ABOUT THIS TASK: Go over the listing below line by line, and return each one holding the string "effects".

[[ TASK INPUTS, beginning ]]

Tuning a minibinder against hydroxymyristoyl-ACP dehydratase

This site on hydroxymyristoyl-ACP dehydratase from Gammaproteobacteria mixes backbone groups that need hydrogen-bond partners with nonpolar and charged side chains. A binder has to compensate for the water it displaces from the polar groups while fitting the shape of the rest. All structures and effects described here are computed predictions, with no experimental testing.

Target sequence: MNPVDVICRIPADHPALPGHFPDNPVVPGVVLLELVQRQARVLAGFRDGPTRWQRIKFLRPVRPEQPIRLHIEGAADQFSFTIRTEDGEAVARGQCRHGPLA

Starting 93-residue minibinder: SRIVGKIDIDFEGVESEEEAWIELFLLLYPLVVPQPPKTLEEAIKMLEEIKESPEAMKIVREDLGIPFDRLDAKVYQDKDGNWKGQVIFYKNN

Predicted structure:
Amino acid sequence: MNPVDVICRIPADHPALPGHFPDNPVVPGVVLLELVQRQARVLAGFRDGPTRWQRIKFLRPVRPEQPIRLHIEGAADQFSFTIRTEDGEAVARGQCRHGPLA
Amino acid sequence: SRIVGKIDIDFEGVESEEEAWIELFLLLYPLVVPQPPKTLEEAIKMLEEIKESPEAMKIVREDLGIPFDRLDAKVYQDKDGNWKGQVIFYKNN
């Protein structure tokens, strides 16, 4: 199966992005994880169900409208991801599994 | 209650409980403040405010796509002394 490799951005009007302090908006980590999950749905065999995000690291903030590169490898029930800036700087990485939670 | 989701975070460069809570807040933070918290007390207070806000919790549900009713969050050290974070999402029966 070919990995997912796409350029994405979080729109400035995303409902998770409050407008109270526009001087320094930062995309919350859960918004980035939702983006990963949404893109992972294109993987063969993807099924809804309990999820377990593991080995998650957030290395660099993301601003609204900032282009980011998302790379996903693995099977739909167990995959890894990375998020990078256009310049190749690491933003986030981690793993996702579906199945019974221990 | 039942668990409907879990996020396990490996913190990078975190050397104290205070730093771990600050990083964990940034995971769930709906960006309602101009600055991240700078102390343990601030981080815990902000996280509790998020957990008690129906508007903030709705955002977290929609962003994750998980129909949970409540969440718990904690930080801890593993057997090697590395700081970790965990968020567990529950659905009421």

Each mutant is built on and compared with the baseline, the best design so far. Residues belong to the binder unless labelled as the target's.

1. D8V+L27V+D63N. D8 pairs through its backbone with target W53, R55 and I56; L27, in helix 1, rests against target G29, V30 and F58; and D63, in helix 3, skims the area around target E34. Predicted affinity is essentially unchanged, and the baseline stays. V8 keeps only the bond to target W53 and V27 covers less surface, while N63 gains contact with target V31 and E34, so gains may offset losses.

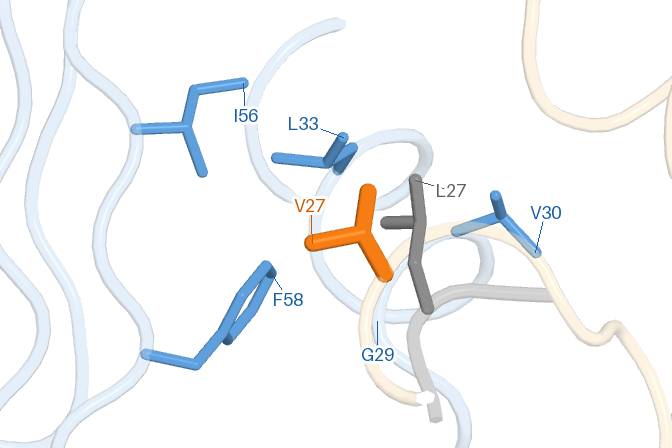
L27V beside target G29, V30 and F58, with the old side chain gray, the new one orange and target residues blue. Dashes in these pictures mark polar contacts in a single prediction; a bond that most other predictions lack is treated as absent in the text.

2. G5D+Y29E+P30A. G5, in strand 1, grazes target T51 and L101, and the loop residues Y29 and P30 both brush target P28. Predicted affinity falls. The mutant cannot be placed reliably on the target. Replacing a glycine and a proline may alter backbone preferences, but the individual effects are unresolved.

[[ TASK INPUTS, end ]]

SOLUTION TO THE PROBLEM:
This site on hydroxymyristoyl-ACP dehydratase from Gammaproteobacteria mixes backbone groups that need hydrogen-bond partners with nonpolar and charged side chains. A binder has to compensate for the water it displaces from the polar groups while fitting the shape of the rest. All structures and effects described here are computed predictions, with no experimental testing.
2. G5D+Y29E+P30A. G5, in strand 1, grazes target T51 and L101, and the loop residues Y29 and P30 both brush target P28. Predicted affinity falls. The mutant cannot be placed reliably on the target. Replacing a glycine and a proline may alter backbone preferences, but the individual effects are unresolved.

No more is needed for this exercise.